The reader should set down exactly the lines from the one containing "User: And D100S, in CDR3?" through the last line of the material, omitting every picture.

- Opening Delimiter -

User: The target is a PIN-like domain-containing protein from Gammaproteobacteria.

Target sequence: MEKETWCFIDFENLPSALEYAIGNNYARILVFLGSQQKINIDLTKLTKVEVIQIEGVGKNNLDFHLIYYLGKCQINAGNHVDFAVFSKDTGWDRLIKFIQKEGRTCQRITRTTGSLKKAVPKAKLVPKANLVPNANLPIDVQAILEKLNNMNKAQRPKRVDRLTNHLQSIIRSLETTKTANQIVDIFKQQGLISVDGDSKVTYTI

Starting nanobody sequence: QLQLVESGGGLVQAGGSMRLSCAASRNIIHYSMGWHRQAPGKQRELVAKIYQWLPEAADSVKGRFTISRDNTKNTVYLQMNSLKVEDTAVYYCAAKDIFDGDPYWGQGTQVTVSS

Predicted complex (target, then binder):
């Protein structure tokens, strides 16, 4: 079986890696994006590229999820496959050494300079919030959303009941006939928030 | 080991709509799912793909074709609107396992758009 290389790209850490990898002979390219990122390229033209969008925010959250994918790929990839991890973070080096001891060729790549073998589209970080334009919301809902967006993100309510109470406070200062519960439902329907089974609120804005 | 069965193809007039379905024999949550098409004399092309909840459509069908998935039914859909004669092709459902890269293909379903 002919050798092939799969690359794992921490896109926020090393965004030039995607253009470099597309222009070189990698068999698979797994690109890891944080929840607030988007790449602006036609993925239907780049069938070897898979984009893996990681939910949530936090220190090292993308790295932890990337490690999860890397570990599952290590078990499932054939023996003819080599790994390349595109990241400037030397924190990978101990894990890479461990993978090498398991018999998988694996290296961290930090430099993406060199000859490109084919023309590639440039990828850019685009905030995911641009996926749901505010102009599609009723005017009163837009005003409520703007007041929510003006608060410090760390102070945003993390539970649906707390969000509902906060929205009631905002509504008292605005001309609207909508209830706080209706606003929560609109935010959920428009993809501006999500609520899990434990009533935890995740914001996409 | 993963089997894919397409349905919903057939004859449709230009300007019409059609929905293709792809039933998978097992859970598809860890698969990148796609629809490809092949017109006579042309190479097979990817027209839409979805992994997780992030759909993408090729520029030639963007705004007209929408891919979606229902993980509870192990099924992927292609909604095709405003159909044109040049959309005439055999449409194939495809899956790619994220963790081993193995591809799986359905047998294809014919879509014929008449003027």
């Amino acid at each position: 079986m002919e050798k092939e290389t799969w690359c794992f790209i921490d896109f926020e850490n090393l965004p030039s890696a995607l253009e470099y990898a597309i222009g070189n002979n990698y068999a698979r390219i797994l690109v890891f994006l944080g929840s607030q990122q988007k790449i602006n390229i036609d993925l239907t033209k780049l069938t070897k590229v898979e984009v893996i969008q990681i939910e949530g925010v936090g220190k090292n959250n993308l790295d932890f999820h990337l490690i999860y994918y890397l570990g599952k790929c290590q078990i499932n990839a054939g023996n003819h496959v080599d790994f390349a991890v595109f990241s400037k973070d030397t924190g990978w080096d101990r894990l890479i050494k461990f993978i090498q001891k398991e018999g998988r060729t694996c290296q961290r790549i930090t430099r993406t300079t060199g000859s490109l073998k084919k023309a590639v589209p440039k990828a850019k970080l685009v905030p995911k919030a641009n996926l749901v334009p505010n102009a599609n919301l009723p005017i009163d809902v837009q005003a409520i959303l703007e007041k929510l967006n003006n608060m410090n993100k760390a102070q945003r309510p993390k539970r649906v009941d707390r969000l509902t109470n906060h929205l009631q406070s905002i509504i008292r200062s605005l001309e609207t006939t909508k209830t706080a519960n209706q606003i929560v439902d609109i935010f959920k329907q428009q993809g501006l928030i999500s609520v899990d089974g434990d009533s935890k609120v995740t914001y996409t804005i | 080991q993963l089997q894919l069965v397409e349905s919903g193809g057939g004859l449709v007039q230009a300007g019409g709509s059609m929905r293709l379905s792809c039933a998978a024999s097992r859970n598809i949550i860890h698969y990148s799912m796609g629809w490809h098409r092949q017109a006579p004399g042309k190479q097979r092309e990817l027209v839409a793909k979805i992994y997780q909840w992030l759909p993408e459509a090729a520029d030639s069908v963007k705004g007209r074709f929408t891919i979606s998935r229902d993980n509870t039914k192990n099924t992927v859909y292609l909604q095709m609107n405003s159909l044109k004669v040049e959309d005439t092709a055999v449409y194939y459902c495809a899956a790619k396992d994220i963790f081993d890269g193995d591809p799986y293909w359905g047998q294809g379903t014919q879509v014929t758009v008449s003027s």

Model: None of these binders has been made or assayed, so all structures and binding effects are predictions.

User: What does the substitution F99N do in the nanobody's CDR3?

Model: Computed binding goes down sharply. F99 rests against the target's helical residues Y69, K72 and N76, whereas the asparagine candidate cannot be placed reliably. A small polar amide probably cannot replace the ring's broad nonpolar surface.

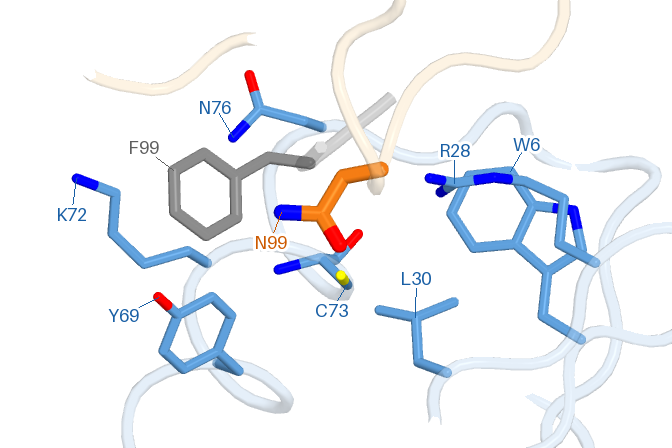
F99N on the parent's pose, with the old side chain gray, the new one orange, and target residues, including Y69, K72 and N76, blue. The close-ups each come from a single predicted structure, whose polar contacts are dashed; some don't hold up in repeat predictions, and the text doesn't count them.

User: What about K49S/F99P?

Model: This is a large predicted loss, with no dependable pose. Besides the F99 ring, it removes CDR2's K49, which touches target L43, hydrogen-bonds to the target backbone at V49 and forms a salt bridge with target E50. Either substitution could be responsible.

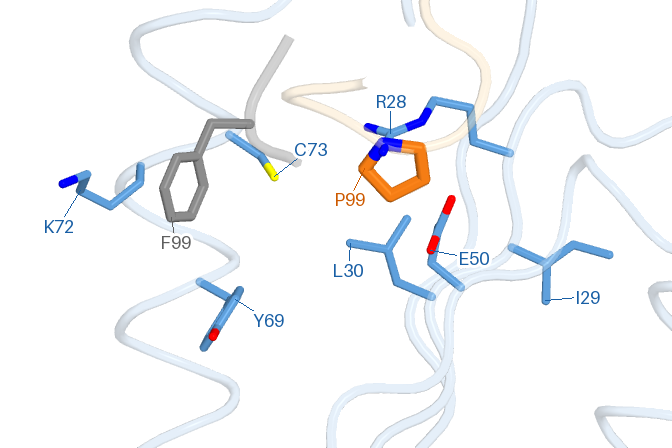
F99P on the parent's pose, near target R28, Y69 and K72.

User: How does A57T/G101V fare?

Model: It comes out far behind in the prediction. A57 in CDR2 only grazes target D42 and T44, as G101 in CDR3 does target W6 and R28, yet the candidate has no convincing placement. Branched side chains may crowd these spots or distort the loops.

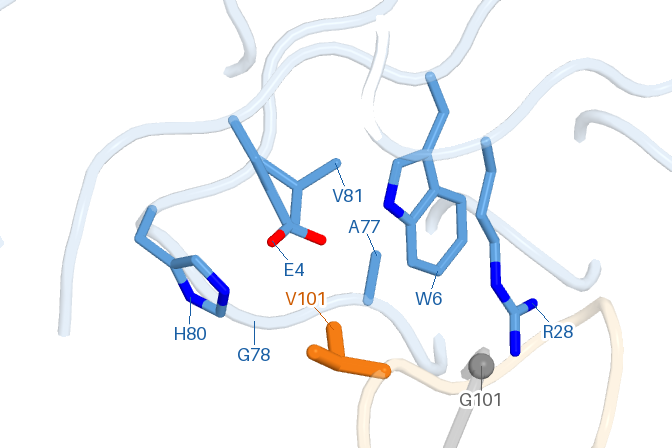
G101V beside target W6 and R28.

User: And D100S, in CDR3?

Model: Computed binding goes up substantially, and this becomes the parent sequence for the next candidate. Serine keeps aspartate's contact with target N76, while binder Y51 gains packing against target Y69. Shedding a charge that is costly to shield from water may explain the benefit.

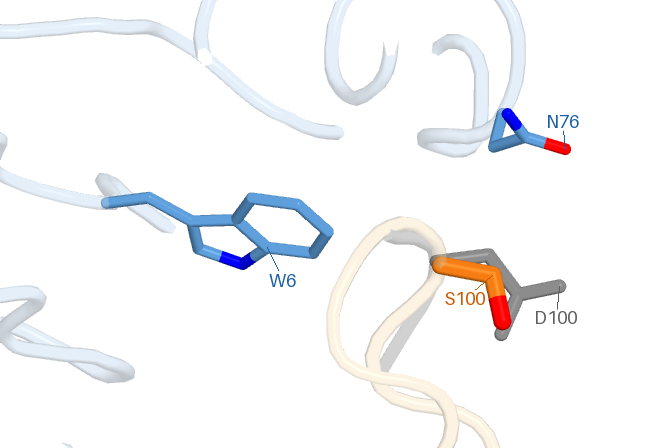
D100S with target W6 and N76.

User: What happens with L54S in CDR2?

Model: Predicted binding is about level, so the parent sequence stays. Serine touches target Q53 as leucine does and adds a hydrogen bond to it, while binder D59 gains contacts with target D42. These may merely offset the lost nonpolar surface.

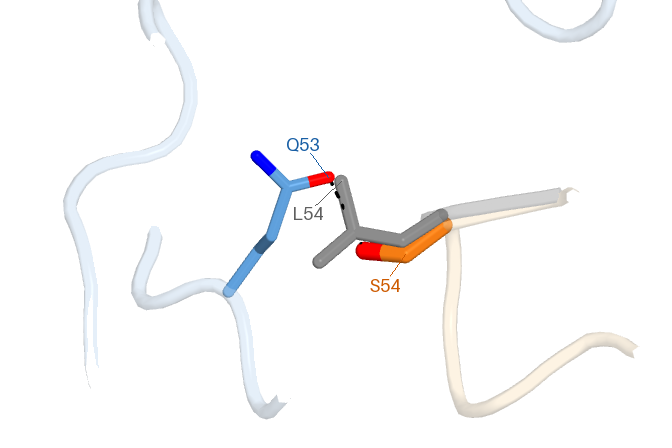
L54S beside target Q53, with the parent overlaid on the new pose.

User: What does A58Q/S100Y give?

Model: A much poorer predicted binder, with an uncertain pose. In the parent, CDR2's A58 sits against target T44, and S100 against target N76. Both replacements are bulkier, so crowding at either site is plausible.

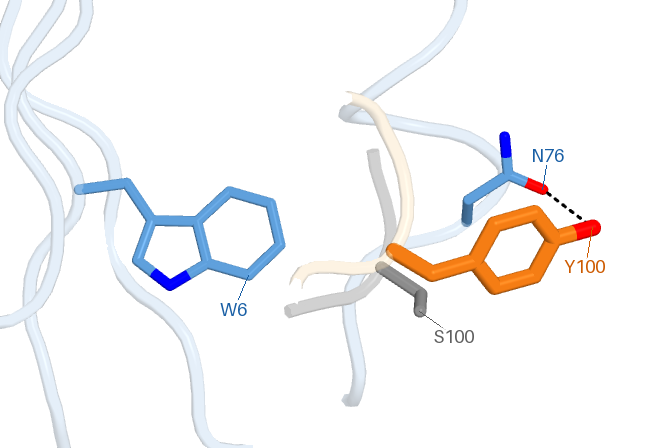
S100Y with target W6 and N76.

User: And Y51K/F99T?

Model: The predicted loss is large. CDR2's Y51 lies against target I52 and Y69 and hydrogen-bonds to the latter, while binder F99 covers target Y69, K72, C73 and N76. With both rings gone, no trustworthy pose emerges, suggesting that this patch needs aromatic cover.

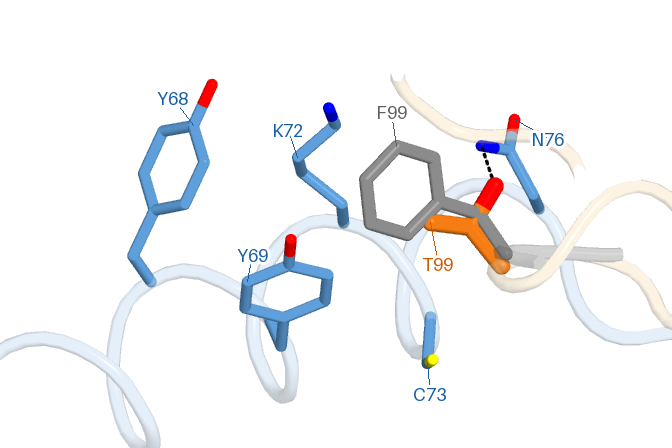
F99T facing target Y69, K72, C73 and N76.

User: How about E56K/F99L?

- Closing Delimiter -

▶ **Task answer**
User: And D100S, in CDR3?

Model: Computed binding goes up substantially, and this becomes the parent sequence for the next candidate. Serine keeps aspartate's contact with target N76, while binder Y51 gains packing against target Y69. Shedding a charge that is costly to shield from water may explain the benefit.

D100S with target W6 and N76.

User: What happens with L54S in CDR2?

Model: Predicted binding is about level, so the parent sequence stays. Serine touches target Q53 as leucine does and adds a hydrogen bond to it, while binder D59 gains contacts with target D42. These may merely offset the lost nonpolar surface.

L54S beside target Q53, with the parent overlaid on the new pose.

User: What does A58Q/S100Y give?

Model: A much poorer predicted binder, with an uncertain pose. In the parent, CDR2's A58 sits against target T44, and S100 against target N76. Both replacements are bulkier, so crowding at either site is plausible.

S100Y with target W6 and N76.

User: And Y51K/F99T?

Model: The predicted loss is large. CDR2's Y51 lies against target I52 and Y69 and hydrogen-bonds to the latter, while binder F99 covers target Y69, K72, C73 and N76. With both rings gone, no trustworthy pose emerges, suggesting that this patch needs aromatic cover.

F99T facing target Y69, K72, C73 and N76.

User: How about E56K/F99L?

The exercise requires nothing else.